To define a problem you need two key components, problem initialization and problem formulations in at least one of the formats used by quantum computers such as QUBO, Hamiltonian or BQM.
In this tutorial we will implement the initialization and formulation for the Vertex Cover problem.
Problem initialization#
To complete a problem initialization you need to create a subclass of class problem. When you initialize it it takes as an argument an object of problem instance in any form, e.g. a graph if the problem is graph based.
from qlauncher.base import Problem
import networkx as nx
class VertexCover(Problem):
pass
graph = nx.from_edgelist([(0, 1), (0, 2), (1, 3), (2, 3), (2, 4), (3, 4)])
pr = VertexCover(graph)
You could leave the class declaration like that, but in practice it might be worth to define a set of helper functions, such as one generating a random instance, reading an instance from a file or visualizing the problem with some proposed solution:
from qlauncher.base import Problem
import pickle
import matplotlib.pyplot as plt
class VertexCover(Problem):
# method to visualize a problem and optionally a solution to it
def visualize(self, solution: list[int] | None = None):
pos = nx.spring_layout(self.instance)
plt.figure(figsize=(8, 6))
if solution is not None:
solution_colors = ["red" if x else "skyblue" for x in solution]

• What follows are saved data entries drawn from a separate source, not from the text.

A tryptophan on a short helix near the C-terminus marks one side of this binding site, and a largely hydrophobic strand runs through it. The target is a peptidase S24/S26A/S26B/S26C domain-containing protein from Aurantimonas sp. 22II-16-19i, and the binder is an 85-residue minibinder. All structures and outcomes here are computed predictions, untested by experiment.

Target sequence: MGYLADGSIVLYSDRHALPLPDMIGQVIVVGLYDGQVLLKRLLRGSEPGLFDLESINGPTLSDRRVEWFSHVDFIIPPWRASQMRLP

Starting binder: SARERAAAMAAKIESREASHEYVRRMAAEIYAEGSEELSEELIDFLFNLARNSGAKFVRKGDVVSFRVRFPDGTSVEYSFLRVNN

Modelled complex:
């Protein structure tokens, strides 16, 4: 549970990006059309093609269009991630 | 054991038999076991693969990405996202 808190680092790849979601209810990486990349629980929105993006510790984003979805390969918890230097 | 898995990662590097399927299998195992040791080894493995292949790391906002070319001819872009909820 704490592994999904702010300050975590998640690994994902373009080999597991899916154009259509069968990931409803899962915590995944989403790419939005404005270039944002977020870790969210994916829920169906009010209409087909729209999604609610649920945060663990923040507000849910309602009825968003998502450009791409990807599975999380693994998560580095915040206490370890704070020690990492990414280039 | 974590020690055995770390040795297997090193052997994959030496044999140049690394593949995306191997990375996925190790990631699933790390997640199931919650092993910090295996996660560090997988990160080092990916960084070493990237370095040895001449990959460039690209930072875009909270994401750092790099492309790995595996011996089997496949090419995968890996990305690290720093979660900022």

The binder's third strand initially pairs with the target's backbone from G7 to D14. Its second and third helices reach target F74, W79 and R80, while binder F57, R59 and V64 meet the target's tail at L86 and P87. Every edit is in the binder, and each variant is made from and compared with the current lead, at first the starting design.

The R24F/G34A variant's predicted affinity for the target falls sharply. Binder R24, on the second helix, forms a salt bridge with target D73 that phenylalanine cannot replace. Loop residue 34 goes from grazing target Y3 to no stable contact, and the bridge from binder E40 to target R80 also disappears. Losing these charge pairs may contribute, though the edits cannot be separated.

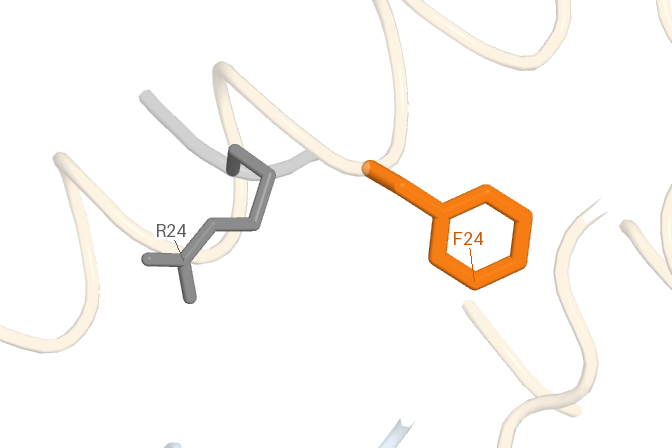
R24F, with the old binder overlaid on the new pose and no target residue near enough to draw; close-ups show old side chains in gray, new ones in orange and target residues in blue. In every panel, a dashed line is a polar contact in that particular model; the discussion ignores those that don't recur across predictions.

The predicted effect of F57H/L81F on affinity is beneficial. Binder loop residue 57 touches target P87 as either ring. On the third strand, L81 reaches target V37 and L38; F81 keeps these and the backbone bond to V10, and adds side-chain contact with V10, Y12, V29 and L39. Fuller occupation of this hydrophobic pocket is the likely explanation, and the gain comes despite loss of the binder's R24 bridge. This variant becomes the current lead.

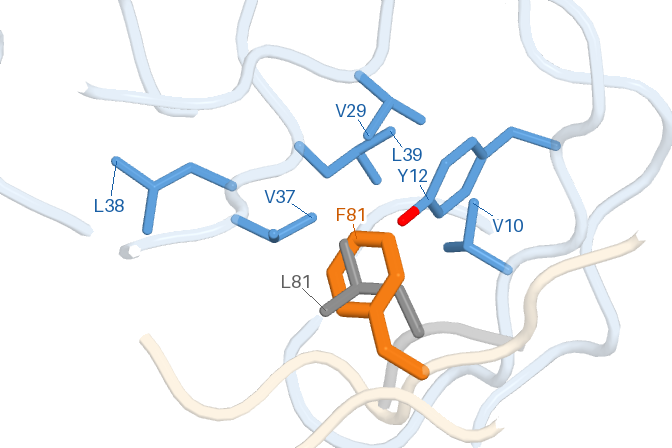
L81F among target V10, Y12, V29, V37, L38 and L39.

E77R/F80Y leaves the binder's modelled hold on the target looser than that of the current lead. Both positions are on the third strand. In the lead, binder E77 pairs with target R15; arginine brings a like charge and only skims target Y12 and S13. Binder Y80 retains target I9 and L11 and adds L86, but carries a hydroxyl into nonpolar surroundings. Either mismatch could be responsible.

nx.draw_networkx_nodes(self.instance, pos, node_size=500, node_color=solution_colors)
else:
nx.draw_networkx_nodes(self.instance, pos, node_size=500, node_color="skyblue")
nx.draw_networkx_edges(self.instance, pos, edge_color="gray")
nx.draw_networkx_labels(self.instance, pos, font_size=10, font_weight="bold")
plt.title("Vertex Cover Problem Instance Visualization")
plt.show()
# method to load a predefined toy example
@staticmethod
def from_preset(instance_name: str) -> "VertexCover":
match instance_name:
case 'default':
node_list = list(range(5))
edge_list = [(0, 1), (0, 2), (1, 3), (2, 3), (2, 4), (3, 4)]
graph = nx.Graph()
graph.add_nodes_from(node_list)
graph.add_edges_from(edge_list)
return VertexCover(graph, instance_name=instance_name)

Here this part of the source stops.